▸ **About this task**: In the entries that follow, find every line containing "groups" and copy it.

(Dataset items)
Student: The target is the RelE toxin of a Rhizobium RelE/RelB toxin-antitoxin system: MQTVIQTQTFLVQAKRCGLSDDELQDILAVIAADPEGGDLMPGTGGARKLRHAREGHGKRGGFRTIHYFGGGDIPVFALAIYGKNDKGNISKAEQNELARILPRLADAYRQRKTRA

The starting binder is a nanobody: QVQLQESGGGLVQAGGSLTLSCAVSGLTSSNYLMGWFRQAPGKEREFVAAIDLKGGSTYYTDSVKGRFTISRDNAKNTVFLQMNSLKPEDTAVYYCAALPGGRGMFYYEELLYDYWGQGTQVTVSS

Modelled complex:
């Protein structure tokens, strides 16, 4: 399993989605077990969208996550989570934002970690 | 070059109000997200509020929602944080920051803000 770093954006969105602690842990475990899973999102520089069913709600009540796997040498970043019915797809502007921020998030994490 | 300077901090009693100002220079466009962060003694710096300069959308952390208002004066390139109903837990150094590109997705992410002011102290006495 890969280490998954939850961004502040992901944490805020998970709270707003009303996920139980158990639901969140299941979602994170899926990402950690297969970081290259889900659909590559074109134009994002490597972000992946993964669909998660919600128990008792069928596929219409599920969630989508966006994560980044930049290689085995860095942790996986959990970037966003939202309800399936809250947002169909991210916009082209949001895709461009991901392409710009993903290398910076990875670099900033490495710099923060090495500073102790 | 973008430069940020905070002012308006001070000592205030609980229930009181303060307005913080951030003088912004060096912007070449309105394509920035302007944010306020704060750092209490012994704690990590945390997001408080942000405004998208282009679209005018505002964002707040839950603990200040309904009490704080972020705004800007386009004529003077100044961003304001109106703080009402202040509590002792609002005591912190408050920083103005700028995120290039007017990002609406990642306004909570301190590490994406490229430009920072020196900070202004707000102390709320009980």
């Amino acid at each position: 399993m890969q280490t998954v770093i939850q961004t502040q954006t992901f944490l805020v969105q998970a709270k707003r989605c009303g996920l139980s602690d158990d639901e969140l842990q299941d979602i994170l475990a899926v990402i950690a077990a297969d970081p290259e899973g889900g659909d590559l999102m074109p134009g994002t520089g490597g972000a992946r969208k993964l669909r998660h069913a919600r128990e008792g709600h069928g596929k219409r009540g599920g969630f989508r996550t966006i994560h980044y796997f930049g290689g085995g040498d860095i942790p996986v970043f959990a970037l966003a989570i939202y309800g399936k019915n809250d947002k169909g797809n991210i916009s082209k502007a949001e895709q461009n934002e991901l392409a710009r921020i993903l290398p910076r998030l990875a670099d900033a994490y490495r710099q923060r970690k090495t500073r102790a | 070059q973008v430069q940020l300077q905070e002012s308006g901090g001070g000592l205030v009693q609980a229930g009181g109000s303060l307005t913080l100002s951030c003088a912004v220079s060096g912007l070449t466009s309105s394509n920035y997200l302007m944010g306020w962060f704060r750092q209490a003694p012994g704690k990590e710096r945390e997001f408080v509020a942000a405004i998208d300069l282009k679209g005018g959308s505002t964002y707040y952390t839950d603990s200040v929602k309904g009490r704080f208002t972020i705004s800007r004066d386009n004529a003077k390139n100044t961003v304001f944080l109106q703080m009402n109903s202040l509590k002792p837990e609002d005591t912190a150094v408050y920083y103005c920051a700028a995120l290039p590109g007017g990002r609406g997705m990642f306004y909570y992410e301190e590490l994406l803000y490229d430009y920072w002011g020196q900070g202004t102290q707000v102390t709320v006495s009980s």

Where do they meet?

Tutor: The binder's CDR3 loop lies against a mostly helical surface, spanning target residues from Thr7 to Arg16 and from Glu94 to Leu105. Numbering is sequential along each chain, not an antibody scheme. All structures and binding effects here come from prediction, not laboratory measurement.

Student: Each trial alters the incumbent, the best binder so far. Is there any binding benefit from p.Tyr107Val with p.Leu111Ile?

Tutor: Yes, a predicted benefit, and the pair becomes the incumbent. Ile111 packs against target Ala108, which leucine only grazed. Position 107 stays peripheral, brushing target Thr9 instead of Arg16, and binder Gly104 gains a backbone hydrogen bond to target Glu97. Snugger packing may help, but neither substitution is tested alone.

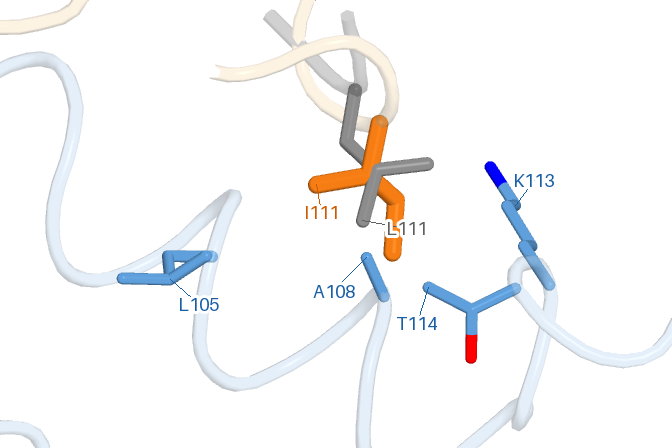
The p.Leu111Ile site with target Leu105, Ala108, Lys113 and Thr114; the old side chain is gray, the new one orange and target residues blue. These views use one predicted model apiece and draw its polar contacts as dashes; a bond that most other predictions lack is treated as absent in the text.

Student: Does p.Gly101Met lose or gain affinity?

--

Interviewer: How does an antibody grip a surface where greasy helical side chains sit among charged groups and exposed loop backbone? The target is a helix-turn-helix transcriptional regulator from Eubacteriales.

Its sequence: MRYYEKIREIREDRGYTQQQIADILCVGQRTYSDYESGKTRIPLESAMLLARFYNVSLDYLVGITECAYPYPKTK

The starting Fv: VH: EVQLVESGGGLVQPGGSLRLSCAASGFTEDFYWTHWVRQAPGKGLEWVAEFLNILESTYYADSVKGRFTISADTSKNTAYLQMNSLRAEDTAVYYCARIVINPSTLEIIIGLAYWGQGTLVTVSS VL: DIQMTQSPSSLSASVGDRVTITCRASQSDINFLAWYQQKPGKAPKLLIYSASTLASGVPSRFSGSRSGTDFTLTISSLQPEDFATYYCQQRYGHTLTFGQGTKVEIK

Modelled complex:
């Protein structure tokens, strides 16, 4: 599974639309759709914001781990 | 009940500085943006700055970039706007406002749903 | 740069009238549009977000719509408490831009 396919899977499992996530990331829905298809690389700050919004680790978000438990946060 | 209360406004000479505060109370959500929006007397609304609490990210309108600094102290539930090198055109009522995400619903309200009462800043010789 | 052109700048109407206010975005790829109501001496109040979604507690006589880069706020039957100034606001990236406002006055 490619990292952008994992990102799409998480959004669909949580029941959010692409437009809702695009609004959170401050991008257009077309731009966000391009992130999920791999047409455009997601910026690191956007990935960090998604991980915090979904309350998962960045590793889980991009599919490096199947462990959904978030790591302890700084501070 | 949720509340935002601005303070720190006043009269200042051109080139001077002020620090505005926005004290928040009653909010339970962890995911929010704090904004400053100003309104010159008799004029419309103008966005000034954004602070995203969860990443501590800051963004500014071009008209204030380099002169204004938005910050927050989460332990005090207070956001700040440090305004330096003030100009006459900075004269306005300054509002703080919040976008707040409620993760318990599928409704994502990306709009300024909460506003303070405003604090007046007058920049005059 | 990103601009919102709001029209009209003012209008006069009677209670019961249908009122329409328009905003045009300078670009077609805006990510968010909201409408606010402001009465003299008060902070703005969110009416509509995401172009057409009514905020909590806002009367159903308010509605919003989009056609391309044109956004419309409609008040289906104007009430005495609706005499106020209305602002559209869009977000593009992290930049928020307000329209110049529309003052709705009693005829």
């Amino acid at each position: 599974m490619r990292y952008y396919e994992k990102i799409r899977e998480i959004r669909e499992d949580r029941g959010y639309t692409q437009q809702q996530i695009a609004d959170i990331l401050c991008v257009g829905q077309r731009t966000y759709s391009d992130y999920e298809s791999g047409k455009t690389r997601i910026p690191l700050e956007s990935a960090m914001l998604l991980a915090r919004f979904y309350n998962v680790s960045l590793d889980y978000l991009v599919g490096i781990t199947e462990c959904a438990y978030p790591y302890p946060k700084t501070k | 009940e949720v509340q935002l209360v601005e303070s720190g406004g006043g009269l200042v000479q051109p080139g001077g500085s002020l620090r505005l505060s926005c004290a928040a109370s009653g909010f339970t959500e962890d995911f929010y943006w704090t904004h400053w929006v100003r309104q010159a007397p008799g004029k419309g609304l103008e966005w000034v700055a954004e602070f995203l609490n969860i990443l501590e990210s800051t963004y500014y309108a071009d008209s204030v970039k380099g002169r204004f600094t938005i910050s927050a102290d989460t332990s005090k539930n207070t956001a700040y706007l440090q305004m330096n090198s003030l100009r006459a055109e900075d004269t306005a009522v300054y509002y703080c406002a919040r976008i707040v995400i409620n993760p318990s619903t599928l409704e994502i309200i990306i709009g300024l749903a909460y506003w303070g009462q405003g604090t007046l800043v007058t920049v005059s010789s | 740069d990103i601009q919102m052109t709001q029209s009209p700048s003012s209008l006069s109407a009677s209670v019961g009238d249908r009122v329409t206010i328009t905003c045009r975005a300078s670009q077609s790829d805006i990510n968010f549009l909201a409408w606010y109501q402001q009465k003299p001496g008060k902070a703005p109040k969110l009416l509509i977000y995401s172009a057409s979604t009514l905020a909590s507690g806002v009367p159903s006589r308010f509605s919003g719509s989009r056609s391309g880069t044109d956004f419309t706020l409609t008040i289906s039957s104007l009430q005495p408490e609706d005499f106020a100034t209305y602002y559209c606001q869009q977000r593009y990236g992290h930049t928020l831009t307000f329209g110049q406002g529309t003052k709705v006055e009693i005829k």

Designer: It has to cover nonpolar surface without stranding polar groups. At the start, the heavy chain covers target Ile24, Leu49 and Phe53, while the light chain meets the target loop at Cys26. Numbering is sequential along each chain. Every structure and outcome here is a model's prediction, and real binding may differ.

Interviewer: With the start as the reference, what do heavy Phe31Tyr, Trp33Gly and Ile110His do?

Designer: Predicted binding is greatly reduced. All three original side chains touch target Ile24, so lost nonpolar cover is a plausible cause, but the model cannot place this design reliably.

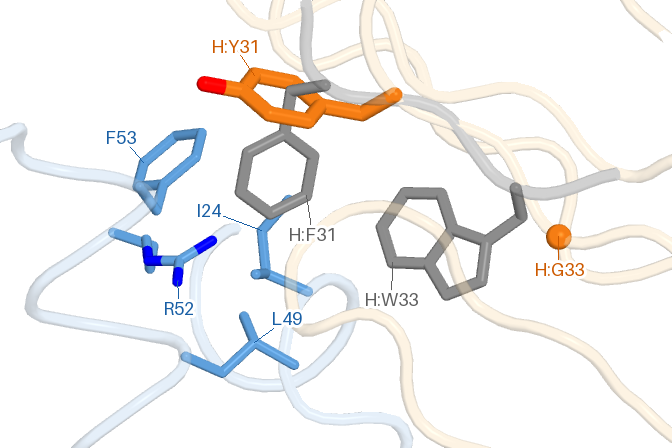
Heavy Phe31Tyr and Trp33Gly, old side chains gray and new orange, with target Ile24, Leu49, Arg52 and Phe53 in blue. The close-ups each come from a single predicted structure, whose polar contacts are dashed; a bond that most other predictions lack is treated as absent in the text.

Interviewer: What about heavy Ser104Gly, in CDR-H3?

==

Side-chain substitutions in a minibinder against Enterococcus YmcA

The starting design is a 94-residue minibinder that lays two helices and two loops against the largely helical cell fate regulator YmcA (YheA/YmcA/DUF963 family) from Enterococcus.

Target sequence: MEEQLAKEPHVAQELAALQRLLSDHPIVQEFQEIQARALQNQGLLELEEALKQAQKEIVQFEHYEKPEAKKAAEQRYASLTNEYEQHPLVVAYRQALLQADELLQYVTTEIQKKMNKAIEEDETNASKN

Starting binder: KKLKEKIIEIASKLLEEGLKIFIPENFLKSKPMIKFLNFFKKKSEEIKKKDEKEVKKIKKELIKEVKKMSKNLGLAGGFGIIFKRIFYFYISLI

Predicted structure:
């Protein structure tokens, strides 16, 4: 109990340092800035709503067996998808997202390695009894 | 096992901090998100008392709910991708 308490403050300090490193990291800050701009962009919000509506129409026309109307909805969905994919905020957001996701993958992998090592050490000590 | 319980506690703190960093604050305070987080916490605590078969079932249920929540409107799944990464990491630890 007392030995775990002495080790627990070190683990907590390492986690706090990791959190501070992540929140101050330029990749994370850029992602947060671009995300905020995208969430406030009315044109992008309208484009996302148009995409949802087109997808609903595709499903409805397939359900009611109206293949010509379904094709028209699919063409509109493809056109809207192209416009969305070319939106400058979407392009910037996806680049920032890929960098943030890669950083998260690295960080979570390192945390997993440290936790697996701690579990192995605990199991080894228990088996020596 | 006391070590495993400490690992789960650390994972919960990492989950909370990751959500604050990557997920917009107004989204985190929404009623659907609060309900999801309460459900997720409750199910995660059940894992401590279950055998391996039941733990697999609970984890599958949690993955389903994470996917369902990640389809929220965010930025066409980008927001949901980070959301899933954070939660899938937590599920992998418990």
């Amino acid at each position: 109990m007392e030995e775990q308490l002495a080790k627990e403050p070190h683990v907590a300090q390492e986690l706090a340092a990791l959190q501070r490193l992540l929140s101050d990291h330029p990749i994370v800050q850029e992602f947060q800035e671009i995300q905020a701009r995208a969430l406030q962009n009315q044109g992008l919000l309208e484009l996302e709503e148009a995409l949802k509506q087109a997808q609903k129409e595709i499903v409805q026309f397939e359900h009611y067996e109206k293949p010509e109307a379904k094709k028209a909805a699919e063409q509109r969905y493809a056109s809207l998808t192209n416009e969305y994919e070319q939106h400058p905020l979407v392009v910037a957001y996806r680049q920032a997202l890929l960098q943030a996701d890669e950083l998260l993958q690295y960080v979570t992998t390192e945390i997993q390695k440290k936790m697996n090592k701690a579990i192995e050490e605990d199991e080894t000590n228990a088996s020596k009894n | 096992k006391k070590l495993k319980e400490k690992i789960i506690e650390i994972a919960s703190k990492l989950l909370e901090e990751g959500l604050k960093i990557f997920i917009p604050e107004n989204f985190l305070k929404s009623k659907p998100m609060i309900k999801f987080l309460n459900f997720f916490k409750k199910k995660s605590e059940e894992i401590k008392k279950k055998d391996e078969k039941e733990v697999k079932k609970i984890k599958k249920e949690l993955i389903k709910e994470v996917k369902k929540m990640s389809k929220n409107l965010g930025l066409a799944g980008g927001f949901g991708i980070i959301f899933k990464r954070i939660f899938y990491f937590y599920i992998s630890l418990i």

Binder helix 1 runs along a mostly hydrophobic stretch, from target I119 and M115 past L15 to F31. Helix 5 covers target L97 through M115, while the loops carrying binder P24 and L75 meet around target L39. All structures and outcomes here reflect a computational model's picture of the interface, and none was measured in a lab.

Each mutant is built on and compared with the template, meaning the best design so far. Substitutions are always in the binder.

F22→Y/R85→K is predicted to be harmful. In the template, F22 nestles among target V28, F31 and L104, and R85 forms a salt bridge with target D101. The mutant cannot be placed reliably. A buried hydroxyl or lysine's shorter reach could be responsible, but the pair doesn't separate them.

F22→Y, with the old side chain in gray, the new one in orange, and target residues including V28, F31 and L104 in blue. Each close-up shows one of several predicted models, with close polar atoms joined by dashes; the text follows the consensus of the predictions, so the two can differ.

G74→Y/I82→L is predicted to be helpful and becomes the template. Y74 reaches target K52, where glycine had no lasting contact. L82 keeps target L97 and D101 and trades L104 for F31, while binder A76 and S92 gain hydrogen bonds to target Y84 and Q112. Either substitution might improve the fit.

▸ **Answer area**:
Interviewer: How does an antibody grip a surface where greasy helical side chains sit among charged groups and exposed loop backbone? The target is a helix-turn-helix transcriptional regulator from Eubacteriales.
Designer: It has to cover nonpolar surface without stranding polar groups. At the start, the heavy chain covers target Ile24, Leu49 and Phe53, while the light chain meets the target loop at Cys26. Numbering is sequential along each chain. Every structure and outcome here is a model's prediction, and real binding may differ.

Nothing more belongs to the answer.